Exercise objective: Return the lines below exactly, from the first one through the line that has "## Mutant 1: F3V, E36L". Leave out everything after it.

Data extract:
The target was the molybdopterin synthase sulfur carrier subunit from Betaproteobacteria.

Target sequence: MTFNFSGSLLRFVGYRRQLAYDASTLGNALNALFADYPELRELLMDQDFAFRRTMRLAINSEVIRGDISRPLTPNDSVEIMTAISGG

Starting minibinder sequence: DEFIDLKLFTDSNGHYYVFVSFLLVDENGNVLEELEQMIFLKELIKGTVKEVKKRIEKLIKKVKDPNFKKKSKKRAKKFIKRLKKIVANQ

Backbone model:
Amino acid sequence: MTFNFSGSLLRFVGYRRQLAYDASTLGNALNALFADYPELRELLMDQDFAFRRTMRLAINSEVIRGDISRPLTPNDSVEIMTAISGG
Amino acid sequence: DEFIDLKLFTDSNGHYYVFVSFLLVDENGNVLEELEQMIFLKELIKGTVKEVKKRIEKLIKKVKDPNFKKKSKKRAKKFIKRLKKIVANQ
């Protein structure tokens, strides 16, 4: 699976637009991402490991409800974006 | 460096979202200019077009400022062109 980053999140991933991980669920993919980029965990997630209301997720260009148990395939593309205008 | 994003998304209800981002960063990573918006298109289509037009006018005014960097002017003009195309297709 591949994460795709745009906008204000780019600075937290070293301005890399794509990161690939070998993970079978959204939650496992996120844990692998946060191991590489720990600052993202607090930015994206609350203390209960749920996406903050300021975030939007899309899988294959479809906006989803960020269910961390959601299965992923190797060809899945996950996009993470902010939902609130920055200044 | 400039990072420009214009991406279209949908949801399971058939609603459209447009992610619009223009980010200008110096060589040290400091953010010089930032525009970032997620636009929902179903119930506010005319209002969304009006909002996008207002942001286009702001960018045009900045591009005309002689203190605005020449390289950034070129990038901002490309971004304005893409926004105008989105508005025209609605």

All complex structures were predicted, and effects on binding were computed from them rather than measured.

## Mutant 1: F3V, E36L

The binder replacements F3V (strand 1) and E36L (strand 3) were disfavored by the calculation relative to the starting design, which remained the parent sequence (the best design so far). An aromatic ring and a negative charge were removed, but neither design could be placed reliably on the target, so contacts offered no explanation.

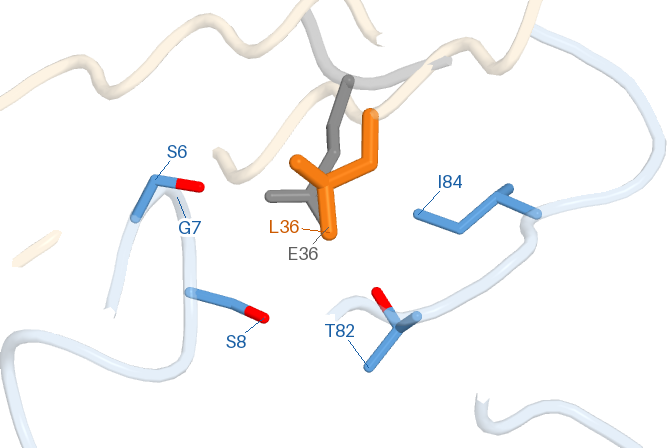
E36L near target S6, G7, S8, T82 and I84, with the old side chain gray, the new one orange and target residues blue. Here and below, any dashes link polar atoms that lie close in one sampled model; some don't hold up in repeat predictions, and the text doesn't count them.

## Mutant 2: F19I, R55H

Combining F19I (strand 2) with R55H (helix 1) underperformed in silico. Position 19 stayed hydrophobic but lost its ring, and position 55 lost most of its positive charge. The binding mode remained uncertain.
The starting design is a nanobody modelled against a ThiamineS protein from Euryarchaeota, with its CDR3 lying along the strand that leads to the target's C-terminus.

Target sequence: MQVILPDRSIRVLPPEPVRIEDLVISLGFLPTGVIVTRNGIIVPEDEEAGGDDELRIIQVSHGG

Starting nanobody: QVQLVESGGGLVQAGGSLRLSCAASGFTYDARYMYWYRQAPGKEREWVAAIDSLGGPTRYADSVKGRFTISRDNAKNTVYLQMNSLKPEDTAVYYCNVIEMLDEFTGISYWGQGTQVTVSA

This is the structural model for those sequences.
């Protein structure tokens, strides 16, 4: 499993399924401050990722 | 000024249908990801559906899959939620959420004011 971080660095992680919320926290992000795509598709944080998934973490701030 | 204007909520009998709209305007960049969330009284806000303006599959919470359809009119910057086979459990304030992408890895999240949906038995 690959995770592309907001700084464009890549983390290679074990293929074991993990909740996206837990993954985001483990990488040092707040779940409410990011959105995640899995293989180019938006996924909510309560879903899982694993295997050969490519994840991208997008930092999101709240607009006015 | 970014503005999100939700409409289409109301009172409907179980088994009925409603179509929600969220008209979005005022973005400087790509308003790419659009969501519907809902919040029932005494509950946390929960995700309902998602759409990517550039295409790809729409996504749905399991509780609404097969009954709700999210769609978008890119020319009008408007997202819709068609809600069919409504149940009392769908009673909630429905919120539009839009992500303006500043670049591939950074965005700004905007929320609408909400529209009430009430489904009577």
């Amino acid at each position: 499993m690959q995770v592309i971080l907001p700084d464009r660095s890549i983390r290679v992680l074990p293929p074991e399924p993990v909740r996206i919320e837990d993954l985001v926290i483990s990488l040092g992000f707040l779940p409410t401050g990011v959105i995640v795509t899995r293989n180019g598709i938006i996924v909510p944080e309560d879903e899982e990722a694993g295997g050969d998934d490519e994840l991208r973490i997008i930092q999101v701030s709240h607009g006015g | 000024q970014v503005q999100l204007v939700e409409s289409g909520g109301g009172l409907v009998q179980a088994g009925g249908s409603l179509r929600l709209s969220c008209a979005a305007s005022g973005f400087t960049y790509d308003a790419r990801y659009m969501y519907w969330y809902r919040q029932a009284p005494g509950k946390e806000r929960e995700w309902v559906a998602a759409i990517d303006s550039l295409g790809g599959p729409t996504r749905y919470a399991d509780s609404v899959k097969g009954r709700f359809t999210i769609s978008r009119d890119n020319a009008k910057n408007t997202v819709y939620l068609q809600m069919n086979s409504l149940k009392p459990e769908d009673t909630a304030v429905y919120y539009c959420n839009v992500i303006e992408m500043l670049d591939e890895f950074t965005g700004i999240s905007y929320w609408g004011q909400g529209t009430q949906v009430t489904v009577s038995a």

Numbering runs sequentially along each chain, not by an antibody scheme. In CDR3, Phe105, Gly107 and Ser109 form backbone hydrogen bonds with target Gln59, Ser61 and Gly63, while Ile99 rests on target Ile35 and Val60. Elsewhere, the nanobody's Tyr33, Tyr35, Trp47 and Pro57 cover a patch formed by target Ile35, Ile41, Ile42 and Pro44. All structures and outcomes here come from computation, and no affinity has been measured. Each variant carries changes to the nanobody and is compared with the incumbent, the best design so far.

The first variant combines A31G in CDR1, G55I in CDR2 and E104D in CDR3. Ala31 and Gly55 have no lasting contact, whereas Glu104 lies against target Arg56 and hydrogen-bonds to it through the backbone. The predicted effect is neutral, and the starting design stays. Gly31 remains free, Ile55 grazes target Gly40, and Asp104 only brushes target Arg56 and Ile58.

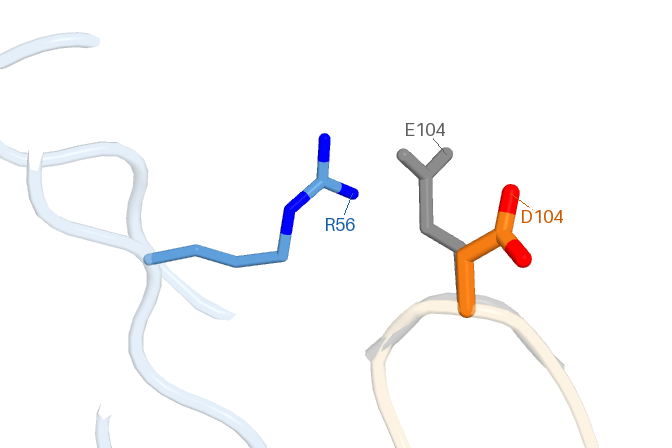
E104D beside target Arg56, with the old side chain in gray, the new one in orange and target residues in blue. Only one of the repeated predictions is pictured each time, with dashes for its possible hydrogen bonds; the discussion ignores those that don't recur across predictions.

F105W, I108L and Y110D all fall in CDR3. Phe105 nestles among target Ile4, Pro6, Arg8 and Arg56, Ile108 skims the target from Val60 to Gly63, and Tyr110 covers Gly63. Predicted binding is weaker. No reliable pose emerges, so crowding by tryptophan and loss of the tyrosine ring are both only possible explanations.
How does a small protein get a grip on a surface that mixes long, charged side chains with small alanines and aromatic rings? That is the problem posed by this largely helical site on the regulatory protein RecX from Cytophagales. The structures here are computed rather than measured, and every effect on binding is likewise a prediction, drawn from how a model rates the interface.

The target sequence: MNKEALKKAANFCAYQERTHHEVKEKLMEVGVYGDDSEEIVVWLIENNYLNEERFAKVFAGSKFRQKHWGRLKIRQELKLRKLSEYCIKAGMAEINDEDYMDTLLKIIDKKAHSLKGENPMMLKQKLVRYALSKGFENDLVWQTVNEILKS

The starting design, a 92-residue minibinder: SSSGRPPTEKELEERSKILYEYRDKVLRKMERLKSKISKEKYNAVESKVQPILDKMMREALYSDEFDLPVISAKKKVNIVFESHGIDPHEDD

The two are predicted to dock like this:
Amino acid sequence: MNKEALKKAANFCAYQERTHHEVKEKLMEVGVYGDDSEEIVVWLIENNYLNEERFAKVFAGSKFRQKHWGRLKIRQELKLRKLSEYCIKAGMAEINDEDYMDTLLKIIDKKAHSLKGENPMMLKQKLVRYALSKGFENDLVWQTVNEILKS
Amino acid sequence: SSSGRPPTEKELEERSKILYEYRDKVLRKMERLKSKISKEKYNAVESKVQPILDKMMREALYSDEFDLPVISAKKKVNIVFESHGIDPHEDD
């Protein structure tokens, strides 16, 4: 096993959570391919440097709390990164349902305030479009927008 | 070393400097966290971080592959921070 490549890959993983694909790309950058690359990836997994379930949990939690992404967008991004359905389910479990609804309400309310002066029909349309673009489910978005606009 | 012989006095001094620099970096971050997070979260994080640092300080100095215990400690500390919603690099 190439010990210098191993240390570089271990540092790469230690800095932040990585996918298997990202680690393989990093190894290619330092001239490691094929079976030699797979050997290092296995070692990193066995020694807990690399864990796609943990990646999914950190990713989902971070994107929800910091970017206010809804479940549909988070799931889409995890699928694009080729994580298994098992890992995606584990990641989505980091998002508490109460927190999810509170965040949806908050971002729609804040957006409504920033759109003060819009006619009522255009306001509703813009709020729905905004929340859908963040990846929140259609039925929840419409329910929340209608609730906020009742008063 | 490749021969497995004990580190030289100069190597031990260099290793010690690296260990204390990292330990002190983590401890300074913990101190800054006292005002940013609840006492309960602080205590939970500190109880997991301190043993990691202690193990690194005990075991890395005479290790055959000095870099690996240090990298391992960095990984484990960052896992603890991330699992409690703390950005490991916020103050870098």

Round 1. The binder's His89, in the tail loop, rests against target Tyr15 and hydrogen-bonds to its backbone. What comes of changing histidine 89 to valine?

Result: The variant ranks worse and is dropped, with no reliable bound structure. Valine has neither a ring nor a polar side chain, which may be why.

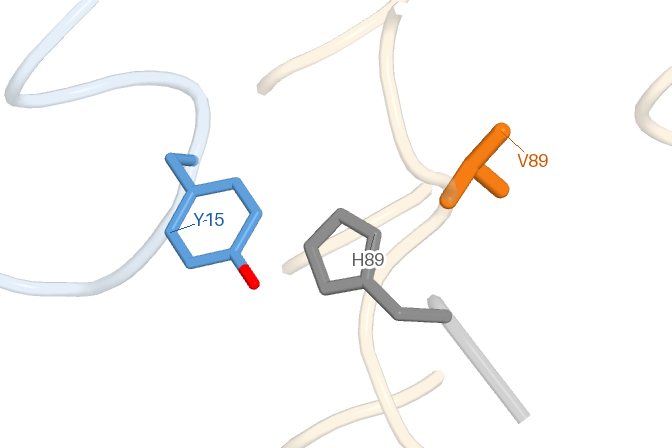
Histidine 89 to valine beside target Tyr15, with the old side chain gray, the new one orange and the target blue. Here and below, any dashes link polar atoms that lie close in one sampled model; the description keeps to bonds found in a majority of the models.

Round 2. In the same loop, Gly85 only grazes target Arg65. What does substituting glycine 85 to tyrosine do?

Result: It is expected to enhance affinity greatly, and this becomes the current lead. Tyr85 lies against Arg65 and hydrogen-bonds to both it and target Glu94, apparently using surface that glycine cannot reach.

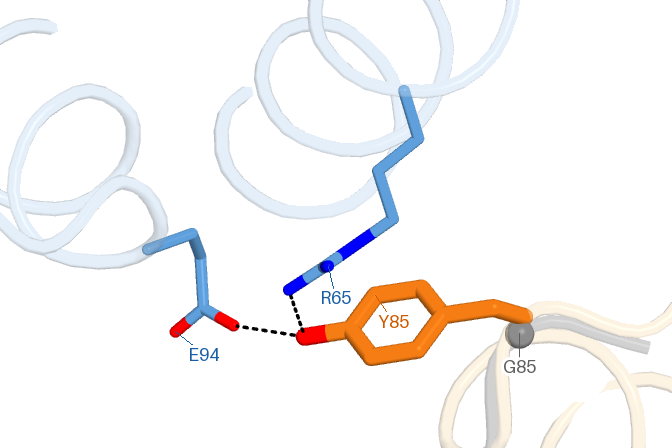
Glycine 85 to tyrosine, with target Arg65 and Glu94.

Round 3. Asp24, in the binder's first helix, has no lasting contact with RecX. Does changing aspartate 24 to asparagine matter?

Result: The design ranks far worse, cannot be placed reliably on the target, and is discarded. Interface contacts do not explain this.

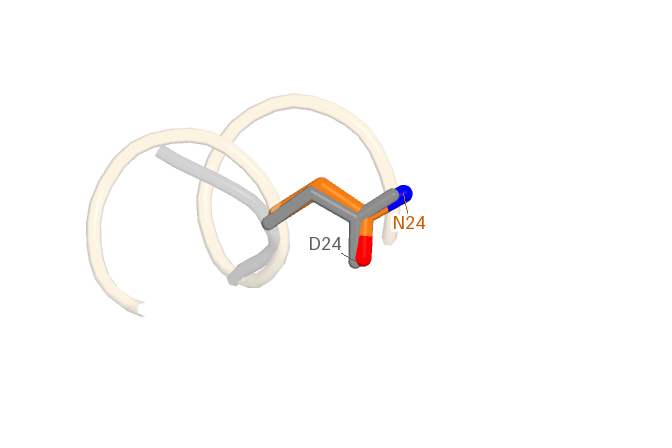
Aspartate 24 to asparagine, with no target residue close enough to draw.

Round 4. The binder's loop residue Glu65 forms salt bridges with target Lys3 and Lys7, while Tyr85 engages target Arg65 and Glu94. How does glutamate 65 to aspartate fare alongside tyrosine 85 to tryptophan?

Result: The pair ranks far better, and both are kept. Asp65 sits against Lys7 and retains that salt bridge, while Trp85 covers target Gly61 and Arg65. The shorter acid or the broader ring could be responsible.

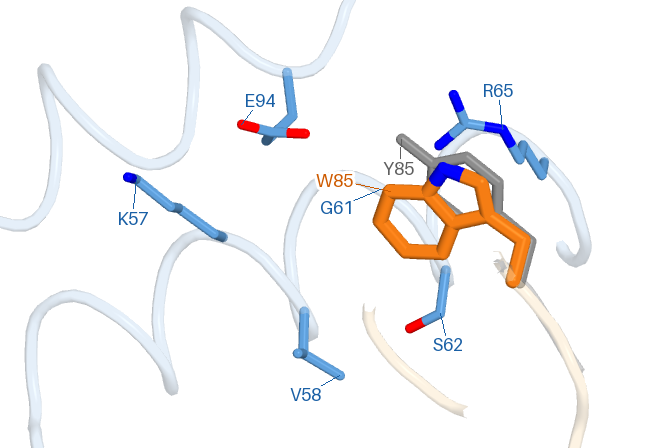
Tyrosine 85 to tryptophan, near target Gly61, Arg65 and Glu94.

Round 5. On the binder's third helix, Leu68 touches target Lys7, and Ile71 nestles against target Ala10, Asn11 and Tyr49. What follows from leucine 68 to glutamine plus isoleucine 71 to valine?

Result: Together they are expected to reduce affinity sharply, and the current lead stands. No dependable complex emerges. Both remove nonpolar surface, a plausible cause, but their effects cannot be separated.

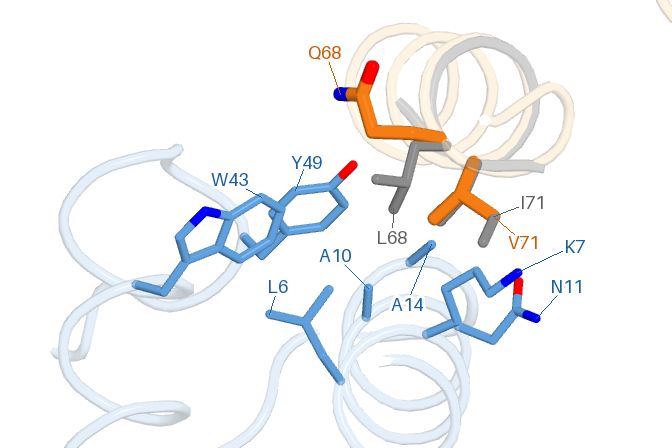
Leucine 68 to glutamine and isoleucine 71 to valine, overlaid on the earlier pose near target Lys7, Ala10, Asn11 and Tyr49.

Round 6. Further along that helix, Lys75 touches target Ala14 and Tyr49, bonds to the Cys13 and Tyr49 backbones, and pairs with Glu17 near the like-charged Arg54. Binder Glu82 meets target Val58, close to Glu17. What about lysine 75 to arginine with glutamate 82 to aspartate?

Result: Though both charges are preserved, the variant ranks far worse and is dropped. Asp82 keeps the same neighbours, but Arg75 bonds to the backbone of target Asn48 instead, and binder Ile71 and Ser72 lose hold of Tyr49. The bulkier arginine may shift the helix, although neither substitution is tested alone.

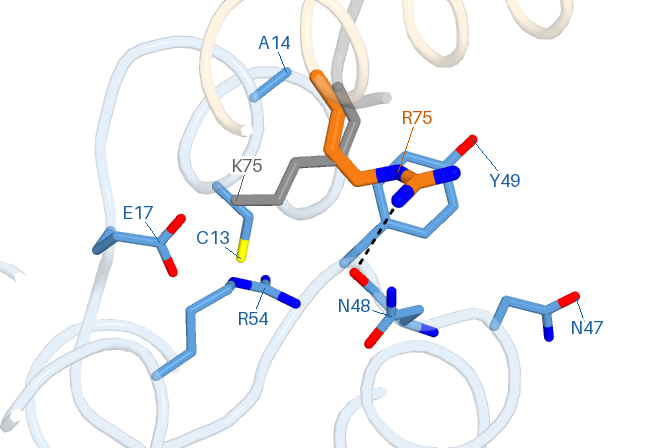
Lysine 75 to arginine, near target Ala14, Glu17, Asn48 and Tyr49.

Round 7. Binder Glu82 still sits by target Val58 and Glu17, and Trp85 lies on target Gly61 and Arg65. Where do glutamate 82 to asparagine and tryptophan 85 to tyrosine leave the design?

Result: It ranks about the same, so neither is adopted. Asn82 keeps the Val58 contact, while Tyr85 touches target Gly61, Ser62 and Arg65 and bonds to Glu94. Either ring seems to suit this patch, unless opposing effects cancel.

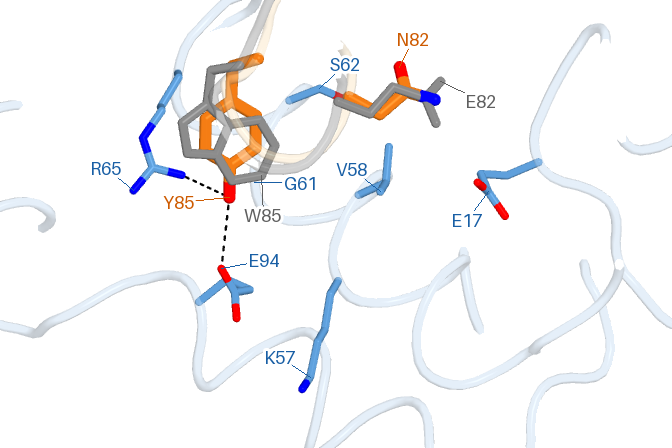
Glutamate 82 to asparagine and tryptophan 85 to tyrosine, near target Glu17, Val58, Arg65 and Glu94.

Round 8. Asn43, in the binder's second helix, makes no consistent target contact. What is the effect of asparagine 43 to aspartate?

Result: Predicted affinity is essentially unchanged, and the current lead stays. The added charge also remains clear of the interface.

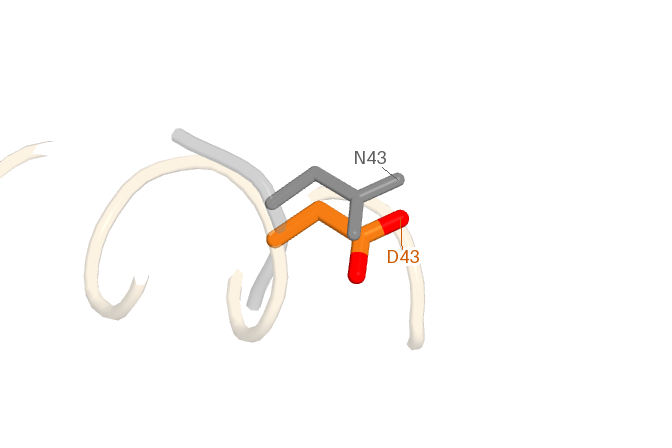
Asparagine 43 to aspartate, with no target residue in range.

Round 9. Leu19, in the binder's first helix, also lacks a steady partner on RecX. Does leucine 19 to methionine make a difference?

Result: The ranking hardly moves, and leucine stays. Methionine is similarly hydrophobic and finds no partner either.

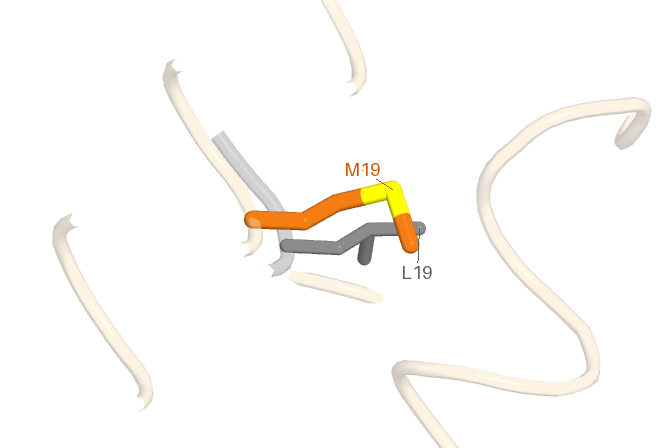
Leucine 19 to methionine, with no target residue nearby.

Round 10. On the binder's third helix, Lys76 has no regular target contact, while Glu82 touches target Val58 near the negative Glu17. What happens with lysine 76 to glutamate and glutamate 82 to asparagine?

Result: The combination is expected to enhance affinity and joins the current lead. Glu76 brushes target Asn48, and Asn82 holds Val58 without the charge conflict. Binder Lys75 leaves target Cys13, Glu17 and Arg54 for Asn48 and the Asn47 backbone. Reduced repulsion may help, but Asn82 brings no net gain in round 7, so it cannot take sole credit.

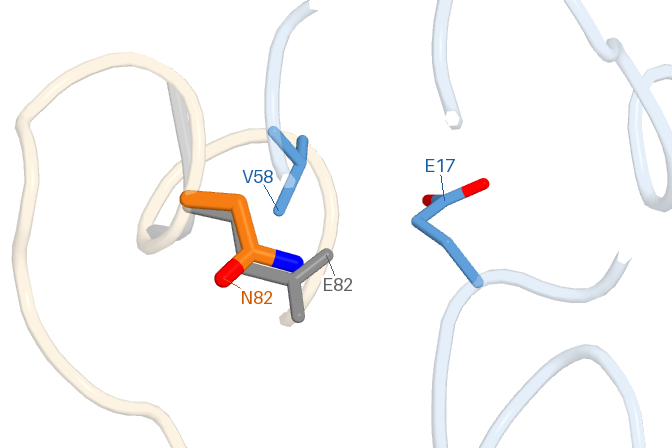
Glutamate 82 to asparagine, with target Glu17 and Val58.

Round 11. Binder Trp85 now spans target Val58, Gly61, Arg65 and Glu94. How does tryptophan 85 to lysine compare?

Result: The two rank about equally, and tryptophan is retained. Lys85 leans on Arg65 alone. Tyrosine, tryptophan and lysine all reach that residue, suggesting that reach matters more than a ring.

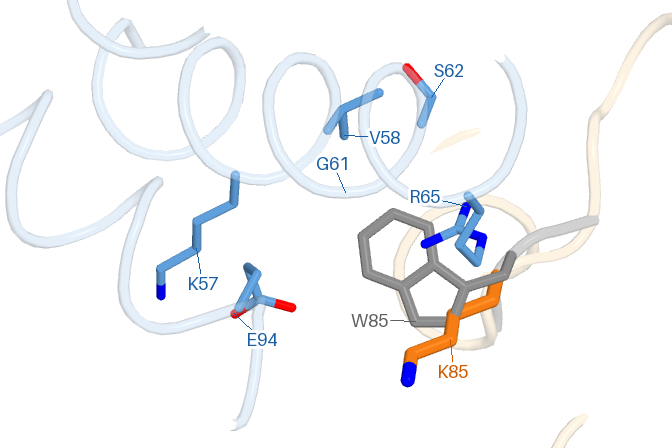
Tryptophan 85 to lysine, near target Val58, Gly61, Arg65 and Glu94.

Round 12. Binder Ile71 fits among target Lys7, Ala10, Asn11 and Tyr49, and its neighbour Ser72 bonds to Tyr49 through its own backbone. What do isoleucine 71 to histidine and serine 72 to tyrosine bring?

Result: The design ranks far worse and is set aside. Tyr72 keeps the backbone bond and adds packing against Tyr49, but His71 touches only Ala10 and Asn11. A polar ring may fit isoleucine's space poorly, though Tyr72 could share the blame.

Solution to this task:
The target was the molybdopterin synthase sulfur carrier subunit from Betaproteobacteria.

Target sequence: MTFNFSGSLLRFVGYRRQLAYDASTLGNALNALFADYPELRELLMDQDFAFRRTMRLAINSEVIRGDISRPLTPNDSVEIMTAISGG

Starting minibinder sequence: DEFIDLKLFTDSNGHYYVFVSFLLVDENGNVLEELEQMIFLKELIKGTVKEVKKRIEKLIKKVKDPNFKKKSKKRAKKFIKRLKKIVANQ

Backbone model:
Amino acid sequence: MTFNFSGSLLRFVGYRRQLAYDASTLGNALNALFADYPELRELLMDQDFAFRRTMRLAINSEVIRGDISRPLTPNDSVEIMTAISGG
Amino acid sequence: DEFIDLKLFTDSNGHYYVFVSFLLVDENGNVLEELEQMIFLKELIKGTVKEVKKRIEKLIKKVKDPNFKKKSKKRAKKFIKRLKKIVANQ
């Protein structure tokens, strides 16, 4: 699976637009991402490991409800974006 | 460096979202200019077009400022062109 980053999140991933991980669920993919980029965990997630209301997720260009148990395939593309205008 | 994003998304209800981002960063990573918006298109289509037009006018005014960097002017003009195309297709 591949994460795709745009906008204000780019600075937290070293301005890399794509990161690939070998993970079978959204939650496992996120844990692998946060191991590489720990600052993202607090930015994206609350203390209960749920996406903050300021975030939007899309899988294959479809906006989803960020269910961390959601299965992923190797060809899945996950996009993470902010939902609130920055200044 | 400039990072420009214009991406279209949908949801399971058939609603459209447009992610619009223009980010200008110096060589040290400091953010010089930032525009970032997620636009929902179903119930506010005319209002969304009006909002996008207002942001286009702001960018045009900045591009005309002689203190605005020449390289950034070129990038901002490309971004304005893409926004105008989105508005025209609605």

All complex structures were predicted, and effects on binding were computed from them rather than measured.

## Mutant 1: F3V, E36L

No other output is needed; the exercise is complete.